Since the Covid-19 stock market crash, many FTSE 100 shares have rebounded sharply. Plenty of stocks are still well below their 52-week highs though. This suggests there could be further gains to come, assuming the market doesn’t crash again.
With that in mind, here’s a look at three cheap FTSE 100 shares that I believe look attractive right now.
The CEO is buying here
One that seems very cheap to me right now is Mondi (LSE: MNDI). It’s a leading packaging company that has a focus on sustainable packaging solutions. It sports a P/E ratio of just 11.9, using next year’s consensus earnings per share (EPS) forecast of €1.38.
There are a number of things I like about Mondi. Firstly, the company has exposure to growth industries, such as e-commerce. Secondly, the group is committed to sustainability. Third, it’s a highly profitable company. Over the last five years, return on capital employed – a key measure of profitability – has averaged about 18%.

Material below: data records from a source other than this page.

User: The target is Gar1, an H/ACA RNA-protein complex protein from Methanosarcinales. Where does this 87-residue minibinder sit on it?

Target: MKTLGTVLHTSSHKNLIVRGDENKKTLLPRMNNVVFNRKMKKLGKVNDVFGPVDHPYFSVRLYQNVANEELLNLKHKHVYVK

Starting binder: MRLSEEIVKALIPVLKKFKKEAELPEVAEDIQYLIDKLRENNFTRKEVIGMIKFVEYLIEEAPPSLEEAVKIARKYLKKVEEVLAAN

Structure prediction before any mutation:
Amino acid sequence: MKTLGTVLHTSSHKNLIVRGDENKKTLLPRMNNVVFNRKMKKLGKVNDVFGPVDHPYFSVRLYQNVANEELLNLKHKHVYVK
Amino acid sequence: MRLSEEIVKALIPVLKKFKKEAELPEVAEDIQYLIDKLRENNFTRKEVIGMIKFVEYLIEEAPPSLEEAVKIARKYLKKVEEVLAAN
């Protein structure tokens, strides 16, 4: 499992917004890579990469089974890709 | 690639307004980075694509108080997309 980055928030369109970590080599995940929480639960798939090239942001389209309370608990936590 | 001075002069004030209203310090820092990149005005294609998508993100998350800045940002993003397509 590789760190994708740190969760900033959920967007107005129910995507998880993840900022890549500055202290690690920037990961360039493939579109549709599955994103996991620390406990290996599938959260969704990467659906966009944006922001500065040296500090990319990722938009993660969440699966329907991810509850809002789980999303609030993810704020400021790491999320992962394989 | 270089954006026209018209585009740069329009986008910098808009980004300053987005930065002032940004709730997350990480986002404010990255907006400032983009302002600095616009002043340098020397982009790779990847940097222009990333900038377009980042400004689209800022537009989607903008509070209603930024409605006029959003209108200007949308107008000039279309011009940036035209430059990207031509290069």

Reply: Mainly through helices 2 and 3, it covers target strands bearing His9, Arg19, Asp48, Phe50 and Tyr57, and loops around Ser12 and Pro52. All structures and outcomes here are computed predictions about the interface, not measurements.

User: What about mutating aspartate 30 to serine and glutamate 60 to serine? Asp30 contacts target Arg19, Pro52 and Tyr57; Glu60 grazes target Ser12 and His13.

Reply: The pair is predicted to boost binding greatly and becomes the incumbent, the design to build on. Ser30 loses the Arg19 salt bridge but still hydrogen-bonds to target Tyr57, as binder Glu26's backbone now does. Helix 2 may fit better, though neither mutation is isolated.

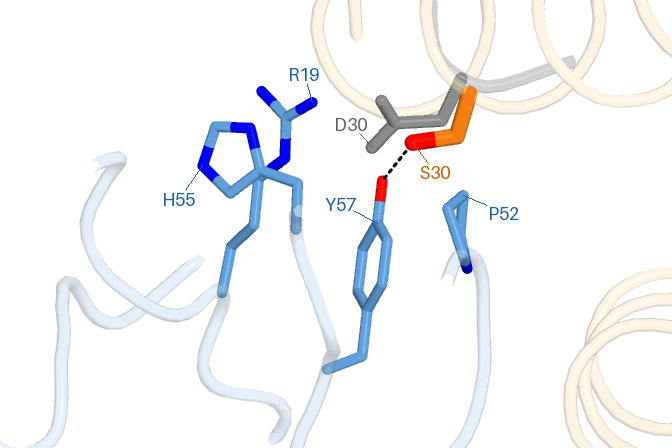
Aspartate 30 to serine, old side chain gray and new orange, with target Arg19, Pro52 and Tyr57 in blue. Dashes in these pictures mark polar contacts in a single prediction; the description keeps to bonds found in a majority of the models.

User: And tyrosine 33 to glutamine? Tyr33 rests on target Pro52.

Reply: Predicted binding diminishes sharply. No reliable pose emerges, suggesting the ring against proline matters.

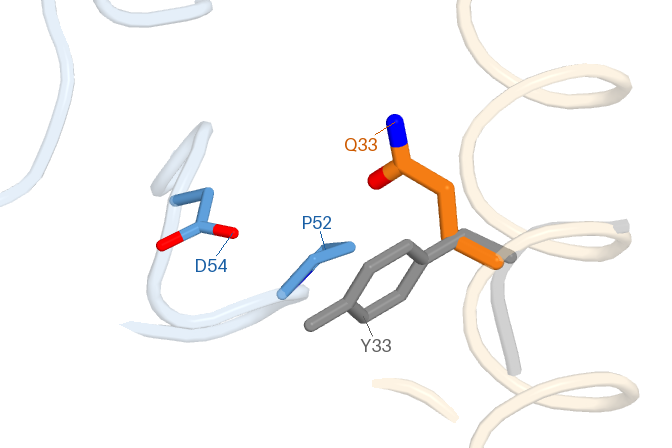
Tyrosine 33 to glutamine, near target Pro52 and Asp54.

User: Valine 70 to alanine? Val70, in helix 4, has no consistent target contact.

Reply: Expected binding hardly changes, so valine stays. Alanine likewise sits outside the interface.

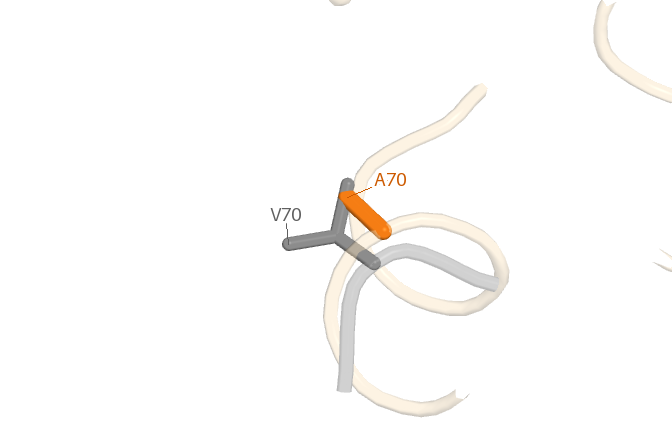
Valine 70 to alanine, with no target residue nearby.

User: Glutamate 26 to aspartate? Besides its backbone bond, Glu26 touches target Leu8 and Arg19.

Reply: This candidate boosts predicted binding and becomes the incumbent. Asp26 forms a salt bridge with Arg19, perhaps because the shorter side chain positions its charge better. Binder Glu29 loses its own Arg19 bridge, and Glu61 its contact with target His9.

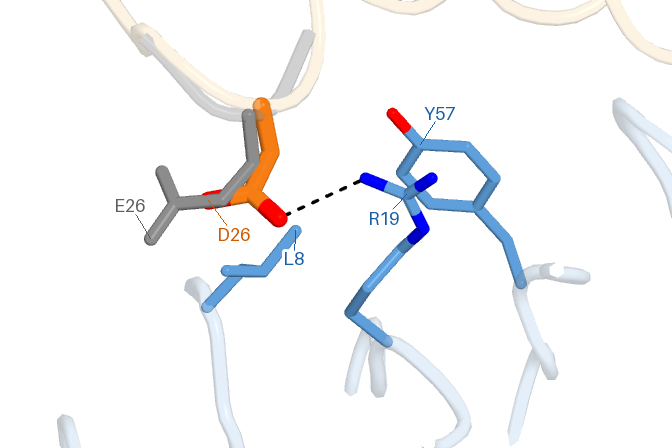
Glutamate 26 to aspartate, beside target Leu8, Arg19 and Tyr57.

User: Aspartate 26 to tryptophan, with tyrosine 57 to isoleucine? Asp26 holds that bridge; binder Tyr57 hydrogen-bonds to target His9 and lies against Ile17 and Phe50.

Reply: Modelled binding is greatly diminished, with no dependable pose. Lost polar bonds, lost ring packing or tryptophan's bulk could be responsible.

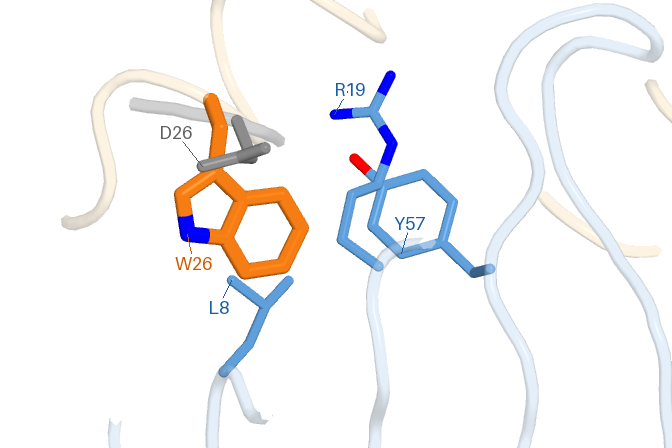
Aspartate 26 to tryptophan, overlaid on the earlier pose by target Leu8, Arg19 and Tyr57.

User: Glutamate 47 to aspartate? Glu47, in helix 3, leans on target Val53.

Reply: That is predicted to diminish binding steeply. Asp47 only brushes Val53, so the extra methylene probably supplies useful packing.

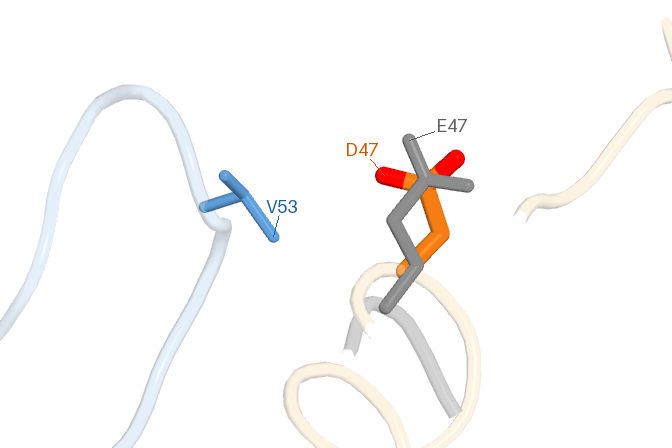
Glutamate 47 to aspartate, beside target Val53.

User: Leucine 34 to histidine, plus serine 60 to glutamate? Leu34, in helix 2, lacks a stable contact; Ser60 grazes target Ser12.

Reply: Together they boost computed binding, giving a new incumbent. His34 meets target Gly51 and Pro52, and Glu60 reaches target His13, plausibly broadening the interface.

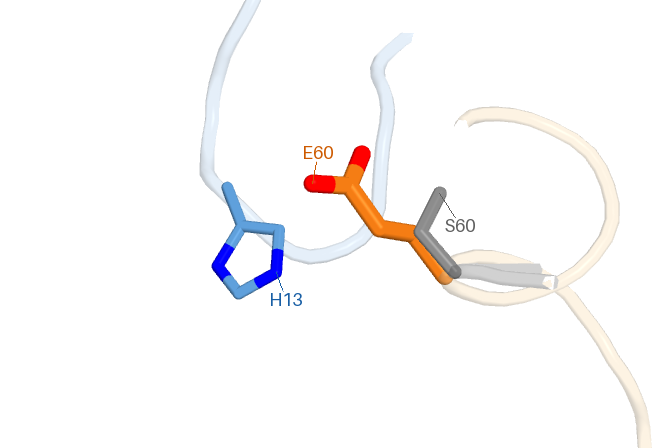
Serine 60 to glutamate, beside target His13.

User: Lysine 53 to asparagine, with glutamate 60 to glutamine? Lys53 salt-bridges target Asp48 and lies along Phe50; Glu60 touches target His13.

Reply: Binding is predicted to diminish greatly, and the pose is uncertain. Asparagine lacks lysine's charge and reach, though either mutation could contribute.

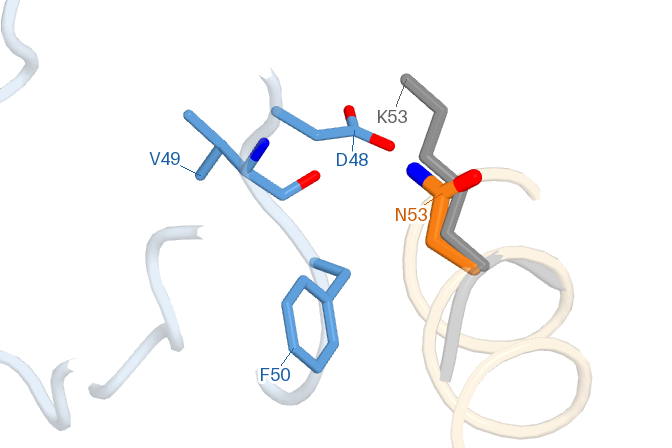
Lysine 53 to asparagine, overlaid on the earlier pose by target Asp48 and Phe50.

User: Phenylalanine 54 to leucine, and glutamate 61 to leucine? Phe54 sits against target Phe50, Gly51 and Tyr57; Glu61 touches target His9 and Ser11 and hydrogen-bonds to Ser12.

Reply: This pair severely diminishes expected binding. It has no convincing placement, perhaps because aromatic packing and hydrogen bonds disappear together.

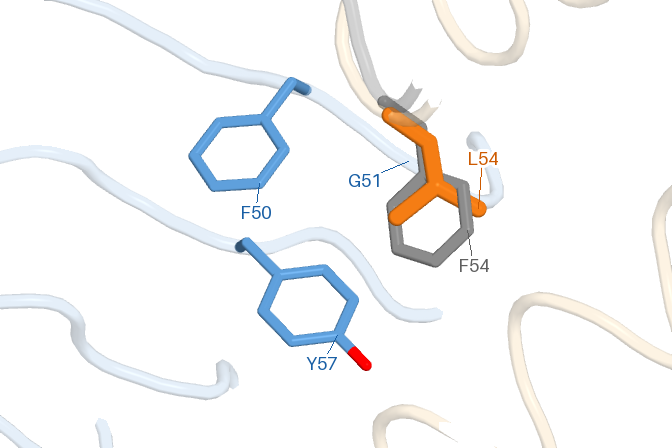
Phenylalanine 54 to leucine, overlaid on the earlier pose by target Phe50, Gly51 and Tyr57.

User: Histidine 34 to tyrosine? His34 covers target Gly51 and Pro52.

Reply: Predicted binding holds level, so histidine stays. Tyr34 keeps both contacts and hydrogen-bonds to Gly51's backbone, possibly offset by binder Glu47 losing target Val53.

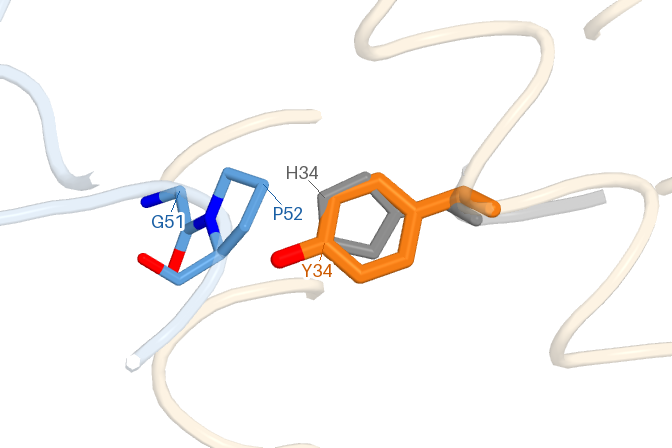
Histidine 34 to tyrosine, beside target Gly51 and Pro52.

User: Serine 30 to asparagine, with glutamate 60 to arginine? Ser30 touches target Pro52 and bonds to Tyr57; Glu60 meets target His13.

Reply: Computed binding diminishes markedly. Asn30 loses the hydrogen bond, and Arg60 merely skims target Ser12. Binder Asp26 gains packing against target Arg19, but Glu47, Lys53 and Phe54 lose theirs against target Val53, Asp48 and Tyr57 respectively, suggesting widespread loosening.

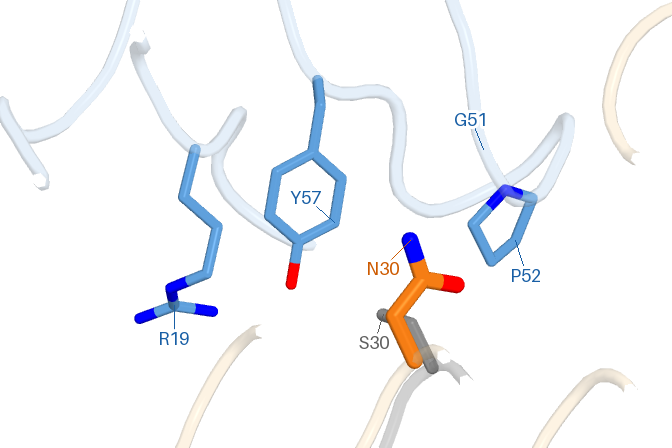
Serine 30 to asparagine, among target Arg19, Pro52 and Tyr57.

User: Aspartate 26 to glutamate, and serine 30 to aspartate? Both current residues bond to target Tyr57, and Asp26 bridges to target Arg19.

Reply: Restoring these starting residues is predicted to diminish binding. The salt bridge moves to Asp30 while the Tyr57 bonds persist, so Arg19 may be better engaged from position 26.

One thing that’s caught my attention here is that CEO Andrew King has purchased MNDI shares recently. On 29 June, the insider purchased 15,000 shares at a price of £14.96 per share, boosting his holding by nearly 200%. This suggests King believes the FTSE 100 stock is undervalued.
All in all, I think Mondi shares look very attractive right now.
This FTSE 100 company is still paying dividends
Another FTSE 100 share that I think looks cheap right now is M&G (LSE: MNG), the asset management business that was demerged from Prudential last year. It currently trades on a forward-looking P/E ratio of 8.2 using this year’s consensus EPS forecast.
In late May, M&G issued an encouraging business update. Not only did the company advise it’s in a position of financial strength, but it also said it would pay out dividends to investors as previously announced. I’m impressed by its commitment to its dividend, given that so many FTSE 100 companies have suspended, or cancelled, their dividends this year.
Like Mondi, M&G has also seen some bullish insider transaction activity recently. Back in March, a number of top-level insiders purchased shares, including the CEO, CIO, and chairman. That’s a positive development, in my view.
Overall, I see plenty of appeal in M&G. I see the stock as a buy right now.
A FTSE stock for the sustainable revolution
Finally, I also like the look of Johnson Matthey (LSE: JMAT) at the moment. It’s an under-the-radar FTSE 100 company that specialises in sustainable technologies, including batteries for electric vehicles and catalytic converters. Its share price is down about 30% this year and the stock currently trades on a forward-looking P/E ratio of about 13.4.
Johnson Matthey has been hit hard by Covid-19. Recently, the group announced it booked a £60m charge related to the outbreak and said it would cut 2,500 jobs to cut costs. It also cut its dividend by 50%, bringing an end to its very impressive dividend growth track record (20+ years).
I expect the FTSE 100 company to recover though. In a world that’s becoming increasingly focused on sustainability, Johnson Matthey looks well-positioned to succeed. As green technologies are increasingly embraced, the company should benefit.
I’d snap up this cheap FTSE 100 stock while it’s out of favour.